TASK DETAILS:
When you reach the line containing "How do they fit together?" in the records below, set it down exactly, together with every later line through the end, but not the pictures.

====== RECORDED INFORMATION

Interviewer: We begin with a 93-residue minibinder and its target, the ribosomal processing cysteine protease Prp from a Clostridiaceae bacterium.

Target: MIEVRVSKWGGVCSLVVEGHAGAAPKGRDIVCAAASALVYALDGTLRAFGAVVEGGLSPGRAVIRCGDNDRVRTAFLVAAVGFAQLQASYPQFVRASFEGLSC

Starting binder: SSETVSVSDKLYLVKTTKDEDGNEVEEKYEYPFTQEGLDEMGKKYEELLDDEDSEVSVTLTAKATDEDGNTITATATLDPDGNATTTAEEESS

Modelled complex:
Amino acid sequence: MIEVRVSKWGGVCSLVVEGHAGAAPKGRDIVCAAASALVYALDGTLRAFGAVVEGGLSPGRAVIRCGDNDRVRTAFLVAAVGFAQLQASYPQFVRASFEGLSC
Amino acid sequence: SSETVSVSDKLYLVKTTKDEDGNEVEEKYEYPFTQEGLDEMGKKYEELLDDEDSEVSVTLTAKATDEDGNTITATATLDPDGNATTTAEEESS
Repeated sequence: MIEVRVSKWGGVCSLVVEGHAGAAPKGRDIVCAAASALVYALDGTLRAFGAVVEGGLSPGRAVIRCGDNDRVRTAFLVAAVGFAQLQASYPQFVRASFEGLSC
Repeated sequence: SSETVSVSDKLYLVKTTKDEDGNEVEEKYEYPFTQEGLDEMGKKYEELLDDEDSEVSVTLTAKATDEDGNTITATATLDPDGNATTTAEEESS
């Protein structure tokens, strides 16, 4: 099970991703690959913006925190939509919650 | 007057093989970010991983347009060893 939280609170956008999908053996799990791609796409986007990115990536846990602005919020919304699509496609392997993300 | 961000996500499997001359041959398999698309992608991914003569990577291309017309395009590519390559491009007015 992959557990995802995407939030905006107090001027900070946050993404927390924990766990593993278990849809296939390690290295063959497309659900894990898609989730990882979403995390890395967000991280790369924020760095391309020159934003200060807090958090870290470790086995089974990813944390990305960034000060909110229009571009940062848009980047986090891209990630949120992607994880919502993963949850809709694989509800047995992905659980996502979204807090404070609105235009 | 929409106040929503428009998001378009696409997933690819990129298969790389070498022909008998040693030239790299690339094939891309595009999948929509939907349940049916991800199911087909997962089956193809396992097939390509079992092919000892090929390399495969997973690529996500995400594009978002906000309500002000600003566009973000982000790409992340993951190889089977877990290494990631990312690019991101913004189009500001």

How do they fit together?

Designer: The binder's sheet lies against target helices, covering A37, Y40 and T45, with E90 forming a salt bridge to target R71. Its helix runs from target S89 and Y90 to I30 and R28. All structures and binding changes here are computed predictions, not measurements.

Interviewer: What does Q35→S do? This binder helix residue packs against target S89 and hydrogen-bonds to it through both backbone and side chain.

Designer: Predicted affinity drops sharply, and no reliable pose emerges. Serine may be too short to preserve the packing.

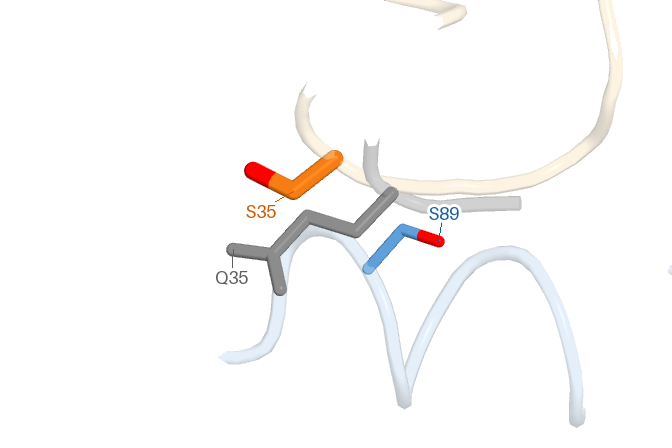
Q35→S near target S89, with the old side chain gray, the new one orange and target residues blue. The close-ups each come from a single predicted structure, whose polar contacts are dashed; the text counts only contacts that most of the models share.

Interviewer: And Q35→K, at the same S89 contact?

============

REPLY:
How do they fit together?

Designer: The binder's sheet lies against target helices, covering A37, Y40 and T45, with E90 forming a salt bridge to target R71. Its helix runs from target S89 and Y90 to I30 and R28. All structures and binding changes here are computed predictions, not measurements.

Interviewer: What does Q35→S do? This binder helix residue packs against target S89 and hydrogen-bonds to it through both backbone and side chain.

Designer: Predicted affinity drops sharply, and no reliable pose emerges. Serine may be too short to preserve the packing.

Q35→S near target S89, with the old side chain gray, the new one orange and target residues blue. The close-ups each come from a single predicted structure, whose polar contacts are dashed; the text counts only contacts that most of the models share.

Interviewer: And Q35→K, at the same S89 contact?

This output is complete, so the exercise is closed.